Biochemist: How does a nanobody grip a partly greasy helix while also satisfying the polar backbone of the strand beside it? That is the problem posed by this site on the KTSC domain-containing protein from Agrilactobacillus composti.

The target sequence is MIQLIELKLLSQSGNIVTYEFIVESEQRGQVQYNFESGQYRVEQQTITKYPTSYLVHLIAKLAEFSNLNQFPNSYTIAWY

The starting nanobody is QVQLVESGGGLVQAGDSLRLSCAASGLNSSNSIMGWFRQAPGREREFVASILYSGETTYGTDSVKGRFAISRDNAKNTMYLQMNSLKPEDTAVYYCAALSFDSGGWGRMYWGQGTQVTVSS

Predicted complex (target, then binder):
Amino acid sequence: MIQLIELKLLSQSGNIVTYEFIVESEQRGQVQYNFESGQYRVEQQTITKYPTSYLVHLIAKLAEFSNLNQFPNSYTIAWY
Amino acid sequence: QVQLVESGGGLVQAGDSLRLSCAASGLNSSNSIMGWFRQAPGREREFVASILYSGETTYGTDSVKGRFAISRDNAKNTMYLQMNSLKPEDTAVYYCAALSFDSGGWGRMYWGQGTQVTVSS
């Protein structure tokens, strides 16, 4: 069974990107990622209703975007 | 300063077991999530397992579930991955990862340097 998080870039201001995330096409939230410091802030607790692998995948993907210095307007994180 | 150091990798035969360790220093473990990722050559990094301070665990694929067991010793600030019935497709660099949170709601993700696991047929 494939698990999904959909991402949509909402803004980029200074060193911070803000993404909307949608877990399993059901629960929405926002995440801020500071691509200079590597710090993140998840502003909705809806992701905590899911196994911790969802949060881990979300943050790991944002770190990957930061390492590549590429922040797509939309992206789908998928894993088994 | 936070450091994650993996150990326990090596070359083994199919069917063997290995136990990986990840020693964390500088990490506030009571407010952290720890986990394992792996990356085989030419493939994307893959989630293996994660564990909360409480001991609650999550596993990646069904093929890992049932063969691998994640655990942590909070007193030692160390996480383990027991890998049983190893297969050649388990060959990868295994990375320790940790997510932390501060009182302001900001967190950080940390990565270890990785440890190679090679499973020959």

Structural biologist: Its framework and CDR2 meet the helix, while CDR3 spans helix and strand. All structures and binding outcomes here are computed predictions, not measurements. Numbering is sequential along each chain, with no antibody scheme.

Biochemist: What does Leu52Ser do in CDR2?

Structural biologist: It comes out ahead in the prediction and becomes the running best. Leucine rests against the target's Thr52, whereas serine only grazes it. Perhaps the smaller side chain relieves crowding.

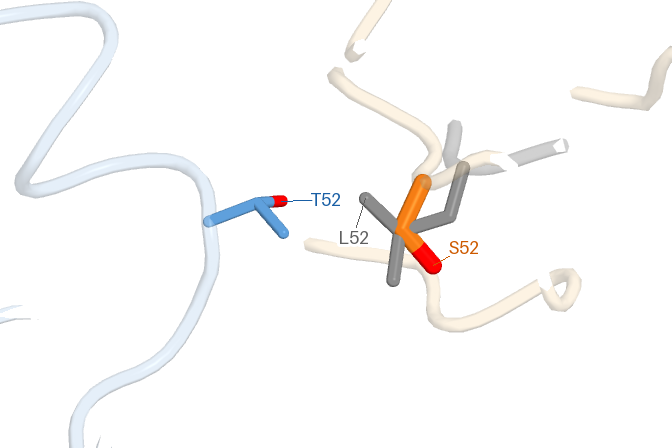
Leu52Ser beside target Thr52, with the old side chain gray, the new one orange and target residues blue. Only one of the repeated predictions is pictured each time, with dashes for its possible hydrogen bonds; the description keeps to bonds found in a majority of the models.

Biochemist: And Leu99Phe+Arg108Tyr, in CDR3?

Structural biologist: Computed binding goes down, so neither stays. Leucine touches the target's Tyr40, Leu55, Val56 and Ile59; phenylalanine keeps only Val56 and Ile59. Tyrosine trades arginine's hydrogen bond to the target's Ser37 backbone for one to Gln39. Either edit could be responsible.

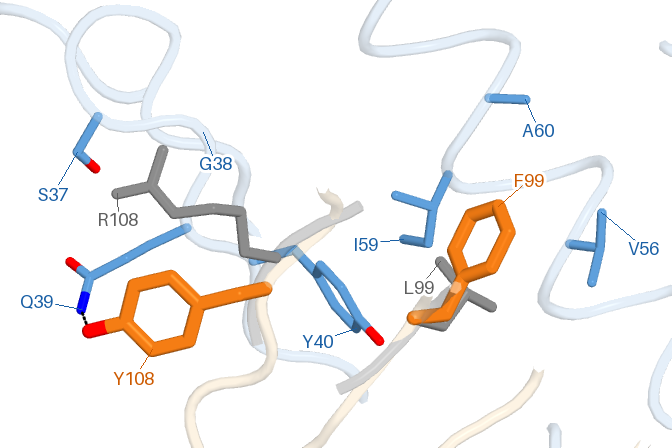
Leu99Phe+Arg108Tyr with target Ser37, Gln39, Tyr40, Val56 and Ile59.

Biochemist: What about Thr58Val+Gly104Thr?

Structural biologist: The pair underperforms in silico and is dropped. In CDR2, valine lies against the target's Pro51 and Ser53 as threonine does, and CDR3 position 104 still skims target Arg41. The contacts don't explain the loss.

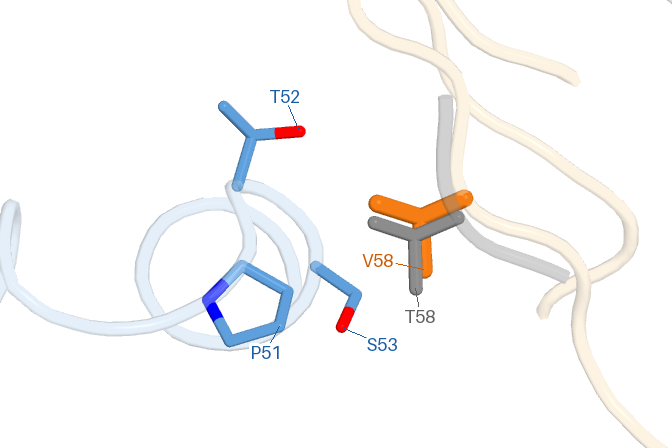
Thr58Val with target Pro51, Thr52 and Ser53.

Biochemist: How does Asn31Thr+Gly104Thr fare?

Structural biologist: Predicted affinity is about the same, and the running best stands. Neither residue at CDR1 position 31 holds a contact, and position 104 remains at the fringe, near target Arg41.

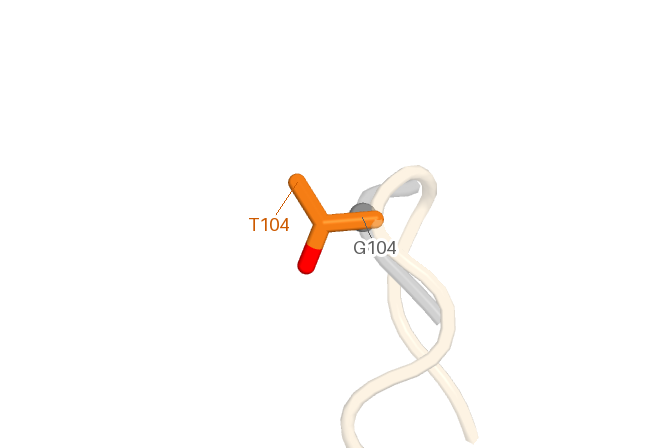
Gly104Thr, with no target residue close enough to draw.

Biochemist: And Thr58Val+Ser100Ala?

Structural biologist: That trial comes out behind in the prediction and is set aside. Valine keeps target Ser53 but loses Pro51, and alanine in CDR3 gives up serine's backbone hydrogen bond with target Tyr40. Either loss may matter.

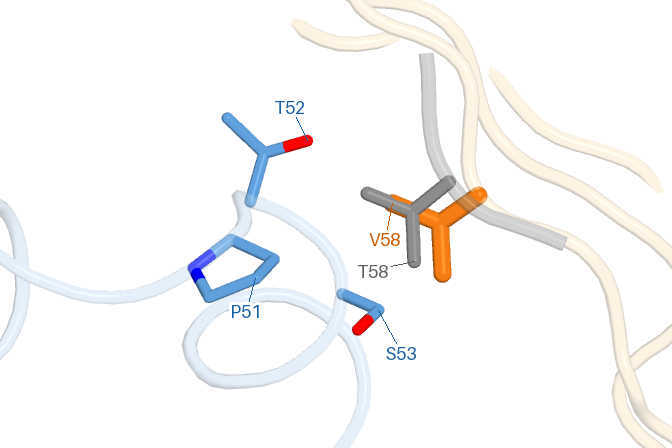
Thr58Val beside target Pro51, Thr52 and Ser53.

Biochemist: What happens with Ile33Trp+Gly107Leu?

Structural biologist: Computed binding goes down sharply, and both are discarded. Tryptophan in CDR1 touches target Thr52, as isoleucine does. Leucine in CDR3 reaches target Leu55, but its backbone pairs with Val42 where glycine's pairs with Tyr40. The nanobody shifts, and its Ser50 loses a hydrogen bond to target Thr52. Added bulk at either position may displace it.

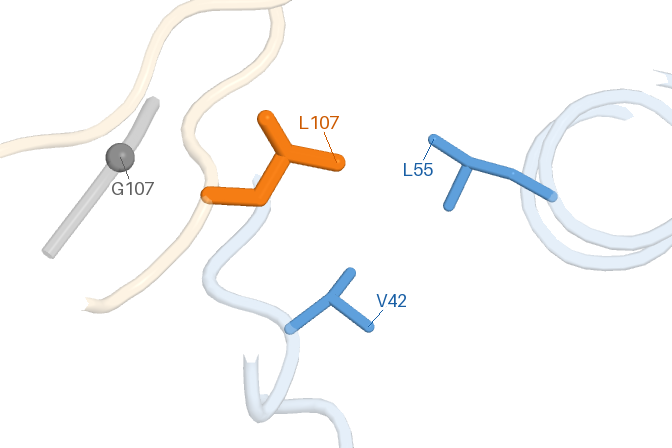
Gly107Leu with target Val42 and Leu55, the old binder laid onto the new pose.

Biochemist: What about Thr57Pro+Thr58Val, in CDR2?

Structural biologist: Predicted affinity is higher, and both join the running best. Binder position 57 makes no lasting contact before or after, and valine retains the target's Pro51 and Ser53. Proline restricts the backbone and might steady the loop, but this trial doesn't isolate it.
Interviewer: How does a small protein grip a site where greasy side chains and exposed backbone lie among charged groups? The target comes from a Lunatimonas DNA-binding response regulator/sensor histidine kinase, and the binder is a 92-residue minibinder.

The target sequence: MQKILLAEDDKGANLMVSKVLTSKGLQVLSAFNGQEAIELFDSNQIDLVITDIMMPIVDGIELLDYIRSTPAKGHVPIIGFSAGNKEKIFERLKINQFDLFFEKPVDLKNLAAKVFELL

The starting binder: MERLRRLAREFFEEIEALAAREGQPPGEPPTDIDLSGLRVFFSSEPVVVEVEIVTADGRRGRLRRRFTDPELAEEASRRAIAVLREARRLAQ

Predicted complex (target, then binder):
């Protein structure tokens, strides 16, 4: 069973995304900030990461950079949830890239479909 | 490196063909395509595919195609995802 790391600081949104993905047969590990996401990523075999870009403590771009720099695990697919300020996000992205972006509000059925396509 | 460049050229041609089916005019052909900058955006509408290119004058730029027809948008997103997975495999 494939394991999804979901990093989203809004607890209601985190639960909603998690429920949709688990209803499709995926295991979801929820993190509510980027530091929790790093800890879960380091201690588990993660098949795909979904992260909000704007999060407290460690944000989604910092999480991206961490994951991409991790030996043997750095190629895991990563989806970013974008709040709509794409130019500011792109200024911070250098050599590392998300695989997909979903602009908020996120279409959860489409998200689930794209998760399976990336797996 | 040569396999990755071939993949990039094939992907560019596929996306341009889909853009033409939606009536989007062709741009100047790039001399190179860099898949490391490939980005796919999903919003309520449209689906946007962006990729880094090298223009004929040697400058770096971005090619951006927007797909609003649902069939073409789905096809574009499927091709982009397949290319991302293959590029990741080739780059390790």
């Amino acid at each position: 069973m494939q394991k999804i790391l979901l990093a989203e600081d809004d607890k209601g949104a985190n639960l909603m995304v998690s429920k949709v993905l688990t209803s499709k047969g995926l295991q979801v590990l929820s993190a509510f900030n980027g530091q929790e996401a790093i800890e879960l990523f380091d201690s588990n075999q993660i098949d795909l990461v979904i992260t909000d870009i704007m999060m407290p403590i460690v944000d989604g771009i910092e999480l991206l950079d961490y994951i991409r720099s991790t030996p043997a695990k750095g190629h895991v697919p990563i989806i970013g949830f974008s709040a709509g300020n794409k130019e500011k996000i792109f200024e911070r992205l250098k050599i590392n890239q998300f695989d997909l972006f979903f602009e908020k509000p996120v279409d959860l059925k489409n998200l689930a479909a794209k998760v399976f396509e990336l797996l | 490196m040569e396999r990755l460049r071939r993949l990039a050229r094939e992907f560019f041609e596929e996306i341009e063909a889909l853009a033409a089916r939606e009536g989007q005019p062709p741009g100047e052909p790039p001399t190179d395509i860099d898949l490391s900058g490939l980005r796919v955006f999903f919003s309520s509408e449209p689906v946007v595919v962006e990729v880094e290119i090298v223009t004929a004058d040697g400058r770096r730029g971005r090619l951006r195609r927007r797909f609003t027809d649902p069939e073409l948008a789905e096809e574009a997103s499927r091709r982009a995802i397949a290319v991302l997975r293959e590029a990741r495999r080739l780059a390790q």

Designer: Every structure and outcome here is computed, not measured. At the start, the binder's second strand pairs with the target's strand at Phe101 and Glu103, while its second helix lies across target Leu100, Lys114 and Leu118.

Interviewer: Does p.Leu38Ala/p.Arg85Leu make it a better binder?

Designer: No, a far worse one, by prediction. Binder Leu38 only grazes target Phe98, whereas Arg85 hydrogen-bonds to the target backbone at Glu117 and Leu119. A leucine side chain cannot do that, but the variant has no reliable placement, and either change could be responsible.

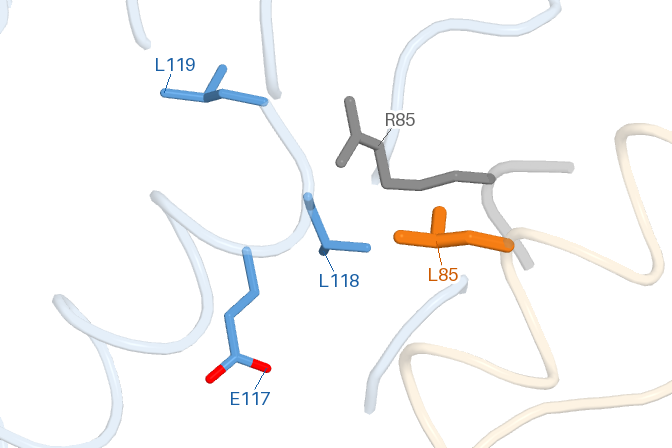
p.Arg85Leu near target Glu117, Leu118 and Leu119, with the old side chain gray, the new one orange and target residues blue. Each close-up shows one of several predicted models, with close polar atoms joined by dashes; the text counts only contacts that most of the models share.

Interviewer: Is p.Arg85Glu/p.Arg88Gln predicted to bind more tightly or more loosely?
# # # #
- **Work request**
In the listing above, find the line with "Biochemist: How does Asn31Thr+Gly104Thr fare?" and output it and every line after it up to and including the line with "Structural biologist: That", exactly, minus the pictures.

- **Written response**
Biochemist: How does Asn31Thr+Gly104Thr fare?

Structural biologist: Predicted affinity is about the same, and the running best stands. Neither residue at CDR1 position 31 holds a contact, and position 104 remains at the fringe, near target Arg41.

Gly104Thr, with no target residue close enough to draw.

Biochemist: And Thr58Val+Ser100Ala?

Structural biologist: That trial comes out behind in the prediction and is set aside. Valine keeps target Ser53 but loses Pro51, and alanine in CDR3 gives up serine's backbone hydrogen bond with target Tyr40. Either loss may matter.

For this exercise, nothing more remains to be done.